What common ground there could possibly be between these two I did not understand. Daddy I admired and loved, while for Sir John I had no feelings of any kind. I never felt that I even knew him. He and I lived on different planes and spoke different languages. The few times that I had met him after I had grown up had shown me that. It seems most strange that this man had played with me in my babyhood, danced me on his knee, and made card houses on the floor with me. It was much against the grain for me to go to his house on Sunday morning, and present him with a letter from Daddy; but I had to go, if only to show Daddy that I appreciated his attempt to help me. I felt sure I was going on a hopeless errand.

After my talk with Daddy I went to Sir John’s house, which was not far from the one in which I had been married.

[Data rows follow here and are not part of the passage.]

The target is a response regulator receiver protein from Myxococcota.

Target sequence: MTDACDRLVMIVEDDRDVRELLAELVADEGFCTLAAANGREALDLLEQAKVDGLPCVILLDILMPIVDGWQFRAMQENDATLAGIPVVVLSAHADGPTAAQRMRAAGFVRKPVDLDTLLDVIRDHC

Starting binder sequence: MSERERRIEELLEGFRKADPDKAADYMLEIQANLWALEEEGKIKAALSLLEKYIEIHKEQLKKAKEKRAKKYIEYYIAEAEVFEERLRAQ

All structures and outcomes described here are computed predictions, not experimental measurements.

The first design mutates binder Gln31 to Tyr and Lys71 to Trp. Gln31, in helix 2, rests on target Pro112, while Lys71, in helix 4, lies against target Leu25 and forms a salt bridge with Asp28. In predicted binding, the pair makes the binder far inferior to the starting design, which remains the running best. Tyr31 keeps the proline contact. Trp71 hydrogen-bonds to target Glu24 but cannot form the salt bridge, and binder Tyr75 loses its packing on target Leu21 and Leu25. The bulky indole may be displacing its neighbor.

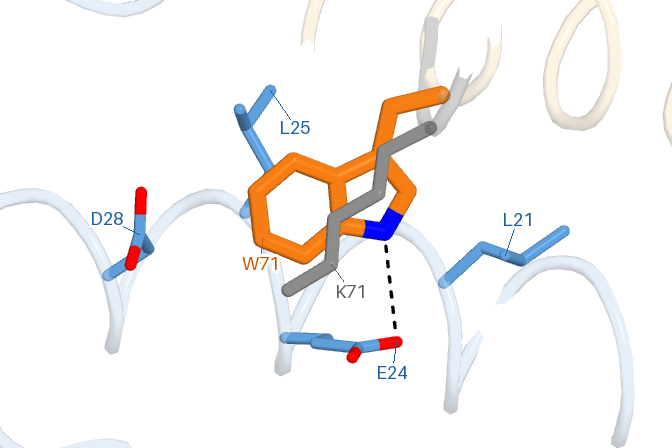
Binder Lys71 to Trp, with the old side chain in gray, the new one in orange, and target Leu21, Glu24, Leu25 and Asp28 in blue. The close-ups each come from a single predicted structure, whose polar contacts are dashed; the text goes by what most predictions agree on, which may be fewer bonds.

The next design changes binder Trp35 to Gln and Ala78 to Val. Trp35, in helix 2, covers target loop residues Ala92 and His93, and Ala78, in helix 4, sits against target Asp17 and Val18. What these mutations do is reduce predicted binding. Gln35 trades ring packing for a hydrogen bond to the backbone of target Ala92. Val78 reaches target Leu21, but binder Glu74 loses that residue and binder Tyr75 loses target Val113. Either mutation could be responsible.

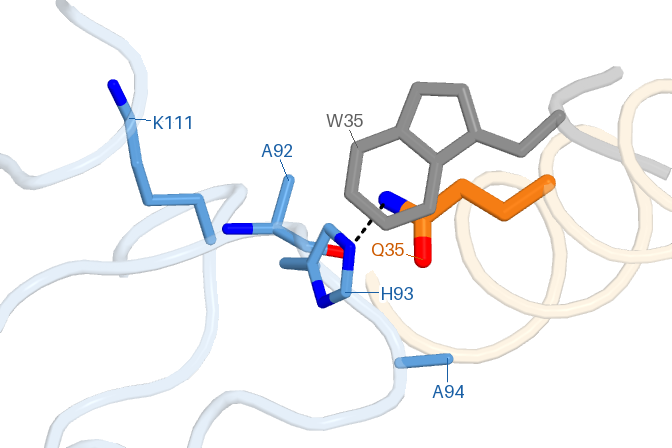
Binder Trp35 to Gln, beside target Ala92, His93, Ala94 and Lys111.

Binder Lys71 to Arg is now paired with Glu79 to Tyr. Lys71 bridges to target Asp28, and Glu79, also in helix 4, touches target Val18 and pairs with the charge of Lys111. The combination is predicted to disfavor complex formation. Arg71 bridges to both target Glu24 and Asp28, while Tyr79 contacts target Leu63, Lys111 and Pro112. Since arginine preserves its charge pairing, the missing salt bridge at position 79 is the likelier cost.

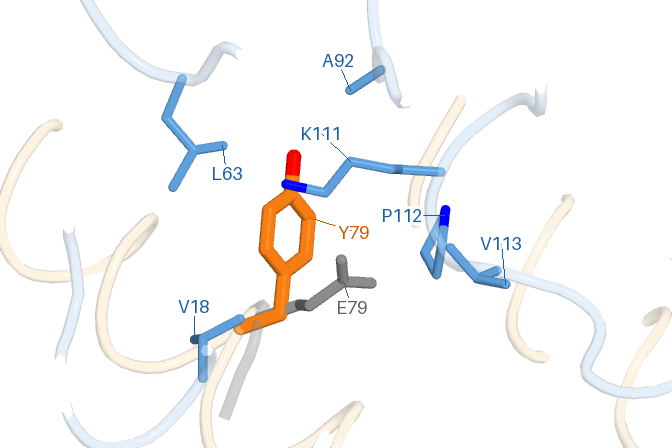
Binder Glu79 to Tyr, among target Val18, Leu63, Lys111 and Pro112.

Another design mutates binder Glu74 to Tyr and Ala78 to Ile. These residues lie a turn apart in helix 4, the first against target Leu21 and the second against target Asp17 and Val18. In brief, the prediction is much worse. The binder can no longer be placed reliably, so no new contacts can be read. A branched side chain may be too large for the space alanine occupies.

I sent up my card and Daddy’s letter, and waited some minutes in a severely chaste and cheerless drawing-room, until Sir John appeared.

“Well, John,” he said, as he entered noiselessly, “I hear you are in trouble.” And he sat down on one of the stiff-backed chairs near the door without approaching me, offering his hand or asking me to be seated.

“Yes, Sir John, I am in deep trouble,” I said, and remained standing.

“Humph,” said the old chap. All his words fell from his lips in cold, sharp, even tones. “Well, boy, tell me about it briefly,” he continued, and his mouth closed like a steel trap.

I tried to tell him my position, and how I had come to be placed as I was. He listened, and his attitude was that of an old, tired judge, who hears for the thousandth time the tale of a man self-accused by hisown weak self-exculpations. When I had finished he spoke.

“How much will it take to put you on an even keel once more?” he asked.

“About three thousand five hundred dollars, Sir John,” I replied.

“About?” he said. “About, about?” repeating the objectionable word. “Is that the way you do business? Can you not tell me to a cent how you stand?”

“Yes, I can,” I was glad to say; “I can make it up to a cent from my books.”

“Oh, you keep books? That looks better.”

“Yes, Sir John. I have always kept books,” I said, and my inward thought was, “Thank God.”

“They must be interesting,” he said, and the shadow of a smile hovered for an instant about the corners of his mouth, and showed in his keen eye. “Bring your books to me to-morrow morning at 8.30, at my office. Good morning!” And he coolly turned and walked upstairs, leaving me to find my way out alone.